3. The mobile light tower of claim 1, wherein the extendable mast is telescopic.

4. The mobile light tower of claim 1, wherein the wind speed sensor is mounted on the extendable mast, distal the base unit.

5. The mobile light tower of claim 4 further comprising a light rig, the light rig comprising the at least one light and a mounting point between the at least one light and the extendable mast, and wherein the wind speed sensor is connected to the light rig.

6. The mobile light tower of claim 1, wherein the controller is adapted to lower the extendable mast from the intermediate position when the wind speed sensor determines a second predetermined wind speed is exceeded.

7. The mobile light tower of claim 6 wherein the second predetermined wind speed is the same as or higher than the first predetermined wind speed.

8. The mobile light tower of claim 1, wherein the intermediate position is determined based on the wind speed detected by the wind speed sensor.

9. The mobile light tower of claim 1, wherein the controller is arranged to determine that the first predetermined wind speed has been exceeded when the wind speed sensor detects a wind speed in excess of the first predetermined speed for a preset amount of time.

10. The mobile light tower of claim 1 further comprising an inclination sensor arranged to measure inclination of the base unit.

11. The mobile light tower of claim 10, wherein the controller is arranged to check whether or not the base unit is level before allowing the extendable mast to be raised.

12. The mobile light tower of claim 10, wherein the controller is adapted to lower the extendable mast when a change in the inclination is detected by the inclination sensor.

13. The mobile light tower of claim 1, wherein the base unit comprises a movement sensor to detect how much the wind acting on the light is affecting the base unit to determine whether to lower the extendable mast.

14. The mobile light tower of claim 2, wherein the light rig is arranged to reposition the at least one light depending on the height of the extendable mast.

15. A mobile light tower comprising a base unit and at least one light connected to the base unit by an extendable mast, the extendable mast adapted to move between a retracted position and an extended position, wherein the mobile light tower includes a controller, non-transitory memory, and a wind speed sensor, wherein the non-transitory memory contains instructions, that when executed by the controller, lower the extendable mast to an intermediate position, between a retracted position and a fully extended position, in response to an indication that a first predetermined wind speed is exceeded.

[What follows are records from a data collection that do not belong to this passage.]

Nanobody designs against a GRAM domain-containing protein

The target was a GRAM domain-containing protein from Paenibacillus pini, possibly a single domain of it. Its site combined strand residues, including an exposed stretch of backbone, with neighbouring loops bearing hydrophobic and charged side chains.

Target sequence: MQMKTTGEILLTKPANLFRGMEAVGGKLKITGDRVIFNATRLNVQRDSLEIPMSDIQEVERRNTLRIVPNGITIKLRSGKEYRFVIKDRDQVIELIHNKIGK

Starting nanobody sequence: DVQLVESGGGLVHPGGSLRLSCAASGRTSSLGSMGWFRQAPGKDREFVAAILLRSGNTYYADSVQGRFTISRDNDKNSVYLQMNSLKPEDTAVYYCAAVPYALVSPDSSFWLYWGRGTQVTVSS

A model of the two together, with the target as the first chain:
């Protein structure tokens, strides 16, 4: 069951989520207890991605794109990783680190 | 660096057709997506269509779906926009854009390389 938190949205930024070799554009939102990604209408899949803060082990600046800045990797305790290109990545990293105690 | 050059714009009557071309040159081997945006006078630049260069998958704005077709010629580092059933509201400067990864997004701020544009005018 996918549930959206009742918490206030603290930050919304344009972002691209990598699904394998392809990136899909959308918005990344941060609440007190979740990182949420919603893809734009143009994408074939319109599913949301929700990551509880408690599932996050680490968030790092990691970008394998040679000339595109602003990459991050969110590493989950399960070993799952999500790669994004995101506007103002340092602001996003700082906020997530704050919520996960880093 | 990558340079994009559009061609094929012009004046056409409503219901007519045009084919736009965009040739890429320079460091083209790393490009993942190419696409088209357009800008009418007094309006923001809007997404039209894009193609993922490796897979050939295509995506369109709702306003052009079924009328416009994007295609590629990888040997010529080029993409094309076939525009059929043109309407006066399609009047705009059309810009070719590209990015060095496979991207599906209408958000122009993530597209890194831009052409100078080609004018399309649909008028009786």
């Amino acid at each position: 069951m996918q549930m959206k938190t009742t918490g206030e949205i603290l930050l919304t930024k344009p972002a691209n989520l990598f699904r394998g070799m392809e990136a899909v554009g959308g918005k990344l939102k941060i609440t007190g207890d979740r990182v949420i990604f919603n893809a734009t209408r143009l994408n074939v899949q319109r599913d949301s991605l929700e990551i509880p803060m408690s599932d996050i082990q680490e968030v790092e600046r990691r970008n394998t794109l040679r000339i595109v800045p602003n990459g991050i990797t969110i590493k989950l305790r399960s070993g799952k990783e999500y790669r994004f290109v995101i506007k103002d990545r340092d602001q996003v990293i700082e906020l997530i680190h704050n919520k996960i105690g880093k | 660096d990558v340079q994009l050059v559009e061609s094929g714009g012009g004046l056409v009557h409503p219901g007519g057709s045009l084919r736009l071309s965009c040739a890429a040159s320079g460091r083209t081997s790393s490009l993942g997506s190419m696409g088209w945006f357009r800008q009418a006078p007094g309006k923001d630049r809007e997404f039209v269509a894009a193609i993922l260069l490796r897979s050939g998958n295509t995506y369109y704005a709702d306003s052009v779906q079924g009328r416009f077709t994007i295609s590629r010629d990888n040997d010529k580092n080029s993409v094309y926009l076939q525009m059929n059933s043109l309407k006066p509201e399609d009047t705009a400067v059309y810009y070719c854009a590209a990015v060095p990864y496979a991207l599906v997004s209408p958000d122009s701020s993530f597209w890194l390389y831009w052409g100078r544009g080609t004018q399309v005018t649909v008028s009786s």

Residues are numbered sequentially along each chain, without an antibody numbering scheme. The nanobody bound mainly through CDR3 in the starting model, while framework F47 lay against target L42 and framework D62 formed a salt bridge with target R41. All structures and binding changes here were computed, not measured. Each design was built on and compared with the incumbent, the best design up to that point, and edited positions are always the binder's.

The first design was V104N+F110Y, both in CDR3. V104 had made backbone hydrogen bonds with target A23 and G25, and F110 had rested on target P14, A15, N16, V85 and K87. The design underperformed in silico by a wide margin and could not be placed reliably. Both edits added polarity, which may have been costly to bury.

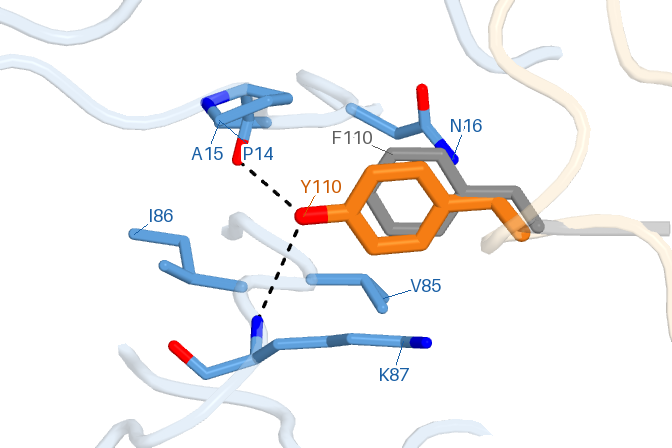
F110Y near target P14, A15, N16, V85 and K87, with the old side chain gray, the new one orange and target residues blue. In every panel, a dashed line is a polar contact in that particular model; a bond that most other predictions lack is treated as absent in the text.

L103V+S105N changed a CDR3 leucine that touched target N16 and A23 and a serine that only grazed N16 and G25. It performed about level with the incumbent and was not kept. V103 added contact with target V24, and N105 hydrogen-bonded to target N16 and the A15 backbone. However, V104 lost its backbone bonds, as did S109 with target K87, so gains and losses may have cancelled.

16. The mobile light tower of claim 15, wherein the non-transitory memory contains instructions, that when executed by the controller, lower the extendable mast from the intermediate position to the retracted position in response to an indication that a second predetermined wind speed is exceeded.

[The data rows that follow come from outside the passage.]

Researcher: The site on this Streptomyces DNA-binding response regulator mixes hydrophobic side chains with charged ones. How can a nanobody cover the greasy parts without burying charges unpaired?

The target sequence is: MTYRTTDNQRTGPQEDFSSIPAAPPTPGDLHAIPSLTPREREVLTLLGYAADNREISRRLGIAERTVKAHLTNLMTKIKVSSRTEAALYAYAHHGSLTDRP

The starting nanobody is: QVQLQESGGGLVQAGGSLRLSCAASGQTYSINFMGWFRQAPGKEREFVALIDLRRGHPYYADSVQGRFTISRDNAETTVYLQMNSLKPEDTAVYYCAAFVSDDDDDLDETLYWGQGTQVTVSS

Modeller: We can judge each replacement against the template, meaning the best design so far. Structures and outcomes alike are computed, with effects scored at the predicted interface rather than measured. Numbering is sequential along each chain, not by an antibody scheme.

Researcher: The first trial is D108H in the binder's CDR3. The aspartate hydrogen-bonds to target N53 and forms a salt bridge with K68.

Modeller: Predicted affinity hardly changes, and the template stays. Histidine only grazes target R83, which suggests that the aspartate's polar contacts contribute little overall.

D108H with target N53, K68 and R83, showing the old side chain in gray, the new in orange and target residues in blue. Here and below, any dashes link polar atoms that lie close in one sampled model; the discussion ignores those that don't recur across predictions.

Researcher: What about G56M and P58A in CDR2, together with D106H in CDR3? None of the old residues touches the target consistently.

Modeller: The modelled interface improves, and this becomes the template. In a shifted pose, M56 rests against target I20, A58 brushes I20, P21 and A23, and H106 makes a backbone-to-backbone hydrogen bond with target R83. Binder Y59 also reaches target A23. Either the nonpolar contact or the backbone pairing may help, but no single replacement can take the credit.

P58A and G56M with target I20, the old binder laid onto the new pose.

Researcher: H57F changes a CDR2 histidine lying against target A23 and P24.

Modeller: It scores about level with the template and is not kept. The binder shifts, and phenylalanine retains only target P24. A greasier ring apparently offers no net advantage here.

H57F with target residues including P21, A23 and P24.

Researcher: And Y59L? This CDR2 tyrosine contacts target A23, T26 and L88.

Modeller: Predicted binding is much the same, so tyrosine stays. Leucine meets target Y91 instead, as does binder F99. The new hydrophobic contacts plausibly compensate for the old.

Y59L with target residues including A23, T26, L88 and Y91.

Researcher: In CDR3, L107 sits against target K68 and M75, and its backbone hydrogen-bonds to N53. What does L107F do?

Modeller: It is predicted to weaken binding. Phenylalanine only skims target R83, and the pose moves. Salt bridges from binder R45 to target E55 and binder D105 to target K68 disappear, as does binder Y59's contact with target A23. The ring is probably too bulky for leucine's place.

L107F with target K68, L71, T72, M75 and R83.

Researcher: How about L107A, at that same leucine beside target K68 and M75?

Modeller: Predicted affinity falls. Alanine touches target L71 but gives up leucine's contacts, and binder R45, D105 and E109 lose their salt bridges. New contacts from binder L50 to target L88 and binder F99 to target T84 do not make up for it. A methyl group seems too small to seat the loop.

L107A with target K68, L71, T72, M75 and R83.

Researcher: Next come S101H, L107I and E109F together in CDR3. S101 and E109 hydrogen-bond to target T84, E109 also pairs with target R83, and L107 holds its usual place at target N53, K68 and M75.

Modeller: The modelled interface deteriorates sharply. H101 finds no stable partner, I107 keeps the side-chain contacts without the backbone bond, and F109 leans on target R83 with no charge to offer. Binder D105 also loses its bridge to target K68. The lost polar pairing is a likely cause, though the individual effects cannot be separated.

17. The mobile light tower of claim 15, wherein the non-transitory memory contains instructions, that when executed by the controller, prevent raising the extendable mast in response to an indication that the base unit is non-level.

18. The mobile light tower of claim 15, wherein the non-transitory memory contains instructions, that when executed by the controller, lower the extendable mast in response to an indication that the first predetermined wind speed is exceeded for a preset amount of time.

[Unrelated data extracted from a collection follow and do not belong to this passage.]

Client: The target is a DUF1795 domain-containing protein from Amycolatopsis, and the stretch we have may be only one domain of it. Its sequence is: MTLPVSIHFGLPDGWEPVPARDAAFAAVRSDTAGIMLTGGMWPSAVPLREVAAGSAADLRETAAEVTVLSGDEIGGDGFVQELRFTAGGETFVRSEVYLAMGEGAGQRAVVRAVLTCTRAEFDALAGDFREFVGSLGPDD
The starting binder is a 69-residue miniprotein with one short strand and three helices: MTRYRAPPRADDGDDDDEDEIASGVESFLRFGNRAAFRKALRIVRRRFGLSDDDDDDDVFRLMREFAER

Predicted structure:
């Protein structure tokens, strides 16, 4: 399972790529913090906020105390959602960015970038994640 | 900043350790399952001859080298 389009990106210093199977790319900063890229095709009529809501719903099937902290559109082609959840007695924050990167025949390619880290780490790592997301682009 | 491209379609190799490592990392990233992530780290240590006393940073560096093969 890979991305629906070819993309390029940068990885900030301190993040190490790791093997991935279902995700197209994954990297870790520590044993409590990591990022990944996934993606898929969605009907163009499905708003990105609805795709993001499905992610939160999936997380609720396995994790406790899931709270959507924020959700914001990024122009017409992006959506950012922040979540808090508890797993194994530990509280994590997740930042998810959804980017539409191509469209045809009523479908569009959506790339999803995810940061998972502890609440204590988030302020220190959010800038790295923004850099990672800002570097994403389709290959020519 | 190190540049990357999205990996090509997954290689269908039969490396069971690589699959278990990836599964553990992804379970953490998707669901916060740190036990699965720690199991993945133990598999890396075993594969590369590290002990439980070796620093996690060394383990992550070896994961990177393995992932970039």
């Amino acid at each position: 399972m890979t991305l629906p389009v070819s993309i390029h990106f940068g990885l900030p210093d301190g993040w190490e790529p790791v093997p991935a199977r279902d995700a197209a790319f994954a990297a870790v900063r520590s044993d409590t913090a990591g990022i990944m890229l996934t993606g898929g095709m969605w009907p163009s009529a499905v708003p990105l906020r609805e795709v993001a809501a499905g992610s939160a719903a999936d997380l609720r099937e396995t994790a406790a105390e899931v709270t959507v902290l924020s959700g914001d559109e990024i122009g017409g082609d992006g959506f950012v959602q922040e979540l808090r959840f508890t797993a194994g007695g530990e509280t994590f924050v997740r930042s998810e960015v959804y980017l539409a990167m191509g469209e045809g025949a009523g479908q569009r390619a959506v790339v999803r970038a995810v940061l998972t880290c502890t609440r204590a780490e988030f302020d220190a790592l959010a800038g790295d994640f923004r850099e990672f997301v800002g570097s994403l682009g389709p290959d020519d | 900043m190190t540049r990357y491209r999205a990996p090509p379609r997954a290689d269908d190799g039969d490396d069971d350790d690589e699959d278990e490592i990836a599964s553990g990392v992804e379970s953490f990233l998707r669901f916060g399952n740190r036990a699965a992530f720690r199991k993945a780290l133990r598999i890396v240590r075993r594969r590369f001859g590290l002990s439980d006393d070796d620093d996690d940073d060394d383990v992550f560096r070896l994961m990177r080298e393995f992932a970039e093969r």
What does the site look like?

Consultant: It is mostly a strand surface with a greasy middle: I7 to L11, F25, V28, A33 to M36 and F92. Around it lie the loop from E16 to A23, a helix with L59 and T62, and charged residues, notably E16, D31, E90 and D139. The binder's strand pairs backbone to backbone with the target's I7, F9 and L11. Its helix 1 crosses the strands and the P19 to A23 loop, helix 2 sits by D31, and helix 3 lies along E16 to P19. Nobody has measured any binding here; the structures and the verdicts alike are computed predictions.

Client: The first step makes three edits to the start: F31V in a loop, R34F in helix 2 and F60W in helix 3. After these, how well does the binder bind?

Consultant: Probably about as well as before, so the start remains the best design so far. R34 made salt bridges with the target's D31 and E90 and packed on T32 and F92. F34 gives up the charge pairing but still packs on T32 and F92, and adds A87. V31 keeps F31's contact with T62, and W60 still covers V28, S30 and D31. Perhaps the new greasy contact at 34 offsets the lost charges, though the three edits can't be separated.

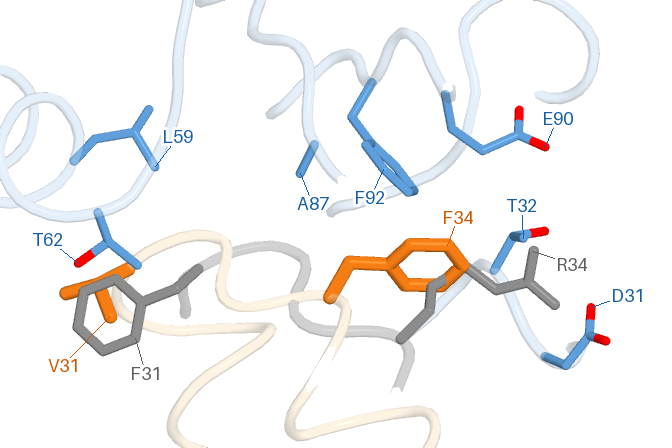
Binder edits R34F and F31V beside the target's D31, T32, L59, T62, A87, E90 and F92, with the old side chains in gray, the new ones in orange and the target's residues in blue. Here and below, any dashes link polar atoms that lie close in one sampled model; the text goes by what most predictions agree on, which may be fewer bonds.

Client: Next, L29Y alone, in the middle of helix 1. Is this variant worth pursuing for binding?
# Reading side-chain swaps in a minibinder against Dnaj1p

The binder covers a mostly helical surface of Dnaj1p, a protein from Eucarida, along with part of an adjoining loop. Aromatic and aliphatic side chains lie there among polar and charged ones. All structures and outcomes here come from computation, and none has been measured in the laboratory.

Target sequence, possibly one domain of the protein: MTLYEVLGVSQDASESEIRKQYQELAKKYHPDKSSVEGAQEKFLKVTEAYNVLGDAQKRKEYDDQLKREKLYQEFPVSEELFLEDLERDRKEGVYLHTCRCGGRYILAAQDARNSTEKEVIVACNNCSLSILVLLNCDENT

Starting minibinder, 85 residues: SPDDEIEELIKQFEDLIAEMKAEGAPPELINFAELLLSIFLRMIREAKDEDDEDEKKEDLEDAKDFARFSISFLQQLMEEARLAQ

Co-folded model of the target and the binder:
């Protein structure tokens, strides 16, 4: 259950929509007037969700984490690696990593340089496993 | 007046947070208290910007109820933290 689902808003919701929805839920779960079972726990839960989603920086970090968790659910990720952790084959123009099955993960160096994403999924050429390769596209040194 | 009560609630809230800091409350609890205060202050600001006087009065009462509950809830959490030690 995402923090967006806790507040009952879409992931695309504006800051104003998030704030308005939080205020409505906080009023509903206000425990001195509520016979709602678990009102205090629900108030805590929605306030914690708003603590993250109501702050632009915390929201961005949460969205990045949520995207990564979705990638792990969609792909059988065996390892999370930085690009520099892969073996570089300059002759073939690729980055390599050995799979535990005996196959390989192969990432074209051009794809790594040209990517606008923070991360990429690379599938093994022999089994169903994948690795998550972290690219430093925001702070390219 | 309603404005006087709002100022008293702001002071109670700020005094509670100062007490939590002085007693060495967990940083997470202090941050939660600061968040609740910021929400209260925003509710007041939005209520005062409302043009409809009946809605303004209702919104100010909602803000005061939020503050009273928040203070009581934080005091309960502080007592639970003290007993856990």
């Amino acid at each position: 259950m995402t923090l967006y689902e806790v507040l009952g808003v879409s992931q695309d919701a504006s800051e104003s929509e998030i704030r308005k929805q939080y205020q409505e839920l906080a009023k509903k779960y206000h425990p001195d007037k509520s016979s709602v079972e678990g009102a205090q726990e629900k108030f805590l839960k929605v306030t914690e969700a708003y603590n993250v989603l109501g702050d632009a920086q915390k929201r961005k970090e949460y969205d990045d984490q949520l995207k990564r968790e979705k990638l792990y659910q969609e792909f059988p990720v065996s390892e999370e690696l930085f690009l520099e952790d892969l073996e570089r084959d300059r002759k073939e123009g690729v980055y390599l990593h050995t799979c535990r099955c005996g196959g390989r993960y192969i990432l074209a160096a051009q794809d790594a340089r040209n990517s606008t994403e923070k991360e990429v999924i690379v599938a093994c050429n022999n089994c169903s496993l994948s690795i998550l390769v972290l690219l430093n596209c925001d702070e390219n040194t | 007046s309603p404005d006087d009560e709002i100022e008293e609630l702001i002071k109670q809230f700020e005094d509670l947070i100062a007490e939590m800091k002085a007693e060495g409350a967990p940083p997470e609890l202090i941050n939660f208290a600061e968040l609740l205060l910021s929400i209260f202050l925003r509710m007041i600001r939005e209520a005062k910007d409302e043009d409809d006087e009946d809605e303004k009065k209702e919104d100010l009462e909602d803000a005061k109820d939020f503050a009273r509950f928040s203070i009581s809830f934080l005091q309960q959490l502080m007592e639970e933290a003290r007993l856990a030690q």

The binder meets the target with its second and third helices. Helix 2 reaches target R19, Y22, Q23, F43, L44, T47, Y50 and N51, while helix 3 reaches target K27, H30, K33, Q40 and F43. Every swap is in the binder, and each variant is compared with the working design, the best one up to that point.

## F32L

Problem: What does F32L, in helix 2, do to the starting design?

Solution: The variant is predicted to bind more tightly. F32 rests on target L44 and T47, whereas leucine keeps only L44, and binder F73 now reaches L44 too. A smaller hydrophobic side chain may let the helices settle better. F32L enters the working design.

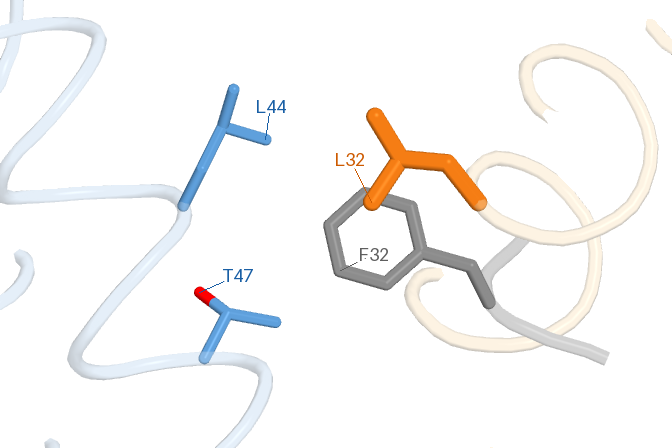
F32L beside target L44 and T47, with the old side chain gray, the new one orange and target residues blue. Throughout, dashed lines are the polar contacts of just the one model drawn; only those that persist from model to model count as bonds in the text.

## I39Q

19. The mobile light tower of claim 15, wherein the non-transitory memory contains instructions, that when executed by the controller, lower the extendable mast in response to a change in inclination detected by an inclination sensor.

20. A mobile light tower comprising a base unit and at least one light connected to the base unit by an extendable mast, the extendable mast adapted to move between a retracted position and an extended position, wherein the mobile light tower includes a controller, non-transitory memory, and an inclination sensor, wherein the non-transitory memory contains instructions, that when executed by the controller, lower the extendable mast to an intermediate position, between a retracted position and a fully extended position, in response to a change in inclination detected by the inclination sensor.